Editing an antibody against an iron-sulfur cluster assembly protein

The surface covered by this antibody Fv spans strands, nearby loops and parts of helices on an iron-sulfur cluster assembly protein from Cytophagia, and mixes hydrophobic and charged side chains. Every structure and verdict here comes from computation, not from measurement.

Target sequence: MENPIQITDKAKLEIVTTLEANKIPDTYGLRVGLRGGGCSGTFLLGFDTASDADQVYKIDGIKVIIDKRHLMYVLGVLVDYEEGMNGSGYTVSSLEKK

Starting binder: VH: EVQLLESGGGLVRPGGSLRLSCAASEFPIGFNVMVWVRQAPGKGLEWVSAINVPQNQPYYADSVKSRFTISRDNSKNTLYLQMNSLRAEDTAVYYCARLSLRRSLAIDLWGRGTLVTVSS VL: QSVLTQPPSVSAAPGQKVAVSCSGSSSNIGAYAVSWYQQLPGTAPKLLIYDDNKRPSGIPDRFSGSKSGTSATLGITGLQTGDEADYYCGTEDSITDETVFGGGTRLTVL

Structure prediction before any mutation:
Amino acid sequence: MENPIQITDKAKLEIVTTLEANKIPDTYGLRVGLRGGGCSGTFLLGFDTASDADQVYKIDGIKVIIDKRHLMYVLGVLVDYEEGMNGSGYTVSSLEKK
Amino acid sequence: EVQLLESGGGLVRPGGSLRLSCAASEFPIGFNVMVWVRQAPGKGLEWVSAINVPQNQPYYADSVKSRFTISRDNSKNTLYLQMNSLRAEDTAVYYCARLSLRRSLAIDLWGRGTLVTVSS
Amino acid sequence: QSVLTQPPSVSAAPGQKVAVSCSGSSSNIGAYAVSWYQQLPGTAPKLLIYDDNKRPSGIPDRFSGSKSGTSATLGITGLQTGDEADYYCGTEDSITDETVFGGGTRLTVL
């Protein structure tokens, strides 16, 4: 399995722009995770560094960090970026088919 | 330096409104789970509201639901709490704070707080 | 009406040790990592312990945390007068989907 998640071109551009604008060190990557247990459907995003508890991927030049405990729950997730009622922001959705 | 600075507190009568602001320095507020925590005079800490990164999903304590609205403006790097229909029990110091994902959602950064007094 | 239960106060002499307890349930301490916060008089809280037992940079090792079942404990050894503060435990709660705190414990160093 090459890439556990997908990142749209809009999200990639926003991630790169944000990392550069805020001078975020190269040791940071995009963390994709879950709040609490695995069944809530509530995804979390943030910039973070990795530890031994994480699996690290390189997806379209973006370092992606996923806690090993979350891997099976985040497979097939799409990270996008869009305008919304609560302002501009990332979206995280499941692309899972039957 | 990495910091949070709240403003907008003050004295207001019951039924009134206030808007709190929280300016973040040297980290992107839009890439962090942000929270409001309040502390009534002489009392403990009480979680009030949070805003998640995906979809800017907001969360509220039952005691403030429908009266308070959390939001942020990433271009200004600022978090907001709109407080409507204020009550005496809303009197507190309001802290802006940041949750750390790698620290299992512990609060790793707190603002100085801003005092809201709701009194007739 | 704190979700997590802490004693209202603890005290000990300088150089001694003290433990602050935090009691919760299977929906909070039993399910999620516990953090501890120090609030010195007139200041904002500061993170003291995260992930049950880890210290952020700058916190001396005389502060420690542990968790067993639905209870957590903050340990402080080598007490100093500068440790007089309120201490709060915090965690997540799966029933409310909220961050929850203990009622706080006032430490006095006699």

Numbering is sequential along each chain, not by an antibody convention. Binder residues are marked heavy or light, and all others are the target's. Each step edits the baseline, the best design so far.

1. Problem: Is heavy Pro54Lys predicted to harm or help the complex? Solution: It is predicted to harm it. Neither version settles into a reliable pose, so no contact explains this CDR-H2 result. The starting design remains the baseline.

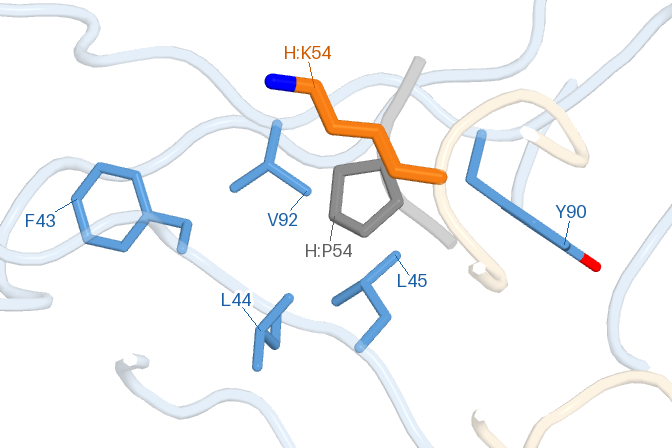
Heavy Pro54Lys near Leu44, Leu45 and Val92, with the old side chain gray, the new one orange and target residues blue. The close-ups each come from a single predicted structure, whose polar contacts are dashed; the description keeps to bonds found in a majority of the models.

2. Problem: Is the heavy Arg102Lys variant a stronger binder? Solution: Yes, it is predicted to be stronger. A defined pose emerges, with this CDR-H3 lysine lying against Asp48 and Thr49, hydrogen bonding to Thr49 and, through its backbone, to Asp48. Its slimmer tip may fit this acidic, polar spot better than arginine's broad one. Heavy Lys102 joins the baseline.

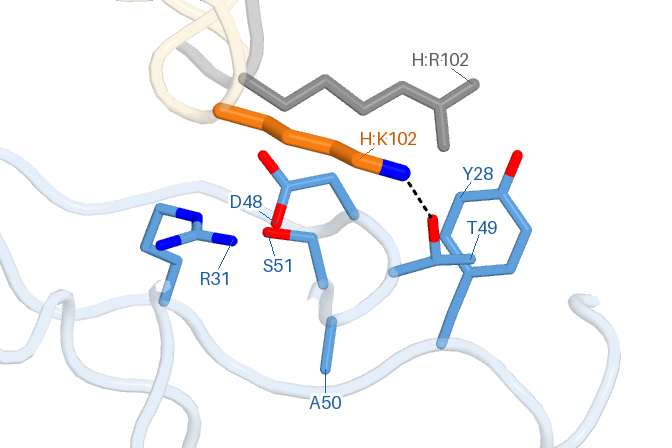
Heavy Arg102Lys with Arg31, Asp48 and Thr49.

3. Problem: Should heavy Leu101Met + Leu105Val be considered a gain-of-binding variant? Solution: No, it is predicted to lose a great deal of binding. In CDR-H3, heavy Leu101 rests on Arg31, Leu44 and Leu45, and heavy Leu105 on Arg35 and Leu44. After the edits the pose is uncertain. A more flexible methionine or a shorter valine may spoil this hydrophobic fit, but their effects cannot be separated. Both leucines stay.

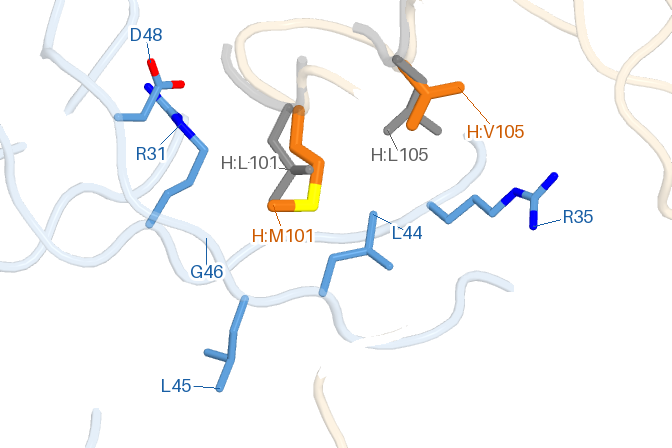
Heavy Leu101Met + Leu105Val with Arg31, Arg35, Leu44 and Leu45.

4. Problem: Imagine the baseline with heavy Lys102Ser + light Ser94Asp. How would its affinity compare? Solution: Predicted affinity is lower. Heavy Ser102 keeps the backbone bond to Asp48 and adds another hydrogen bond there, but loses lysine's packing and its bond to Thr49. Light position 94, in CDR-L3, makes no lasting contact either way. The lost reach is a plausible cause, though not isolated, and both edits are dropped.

## WHAT YOU HAVE TO DO
Within the records above, how many lines include the word "MENPIQITDKAKLEIVTTLEANKIPDTYGLRVGLRGGGCSGTFLLGFDTASDADQVYKIDGIKVIIDKRHLMYVLGVLVDYEEGMNGSGYTVSSLEKK"? Only the number is wanted.

## SOLUTION TO THIS EXERCISE
2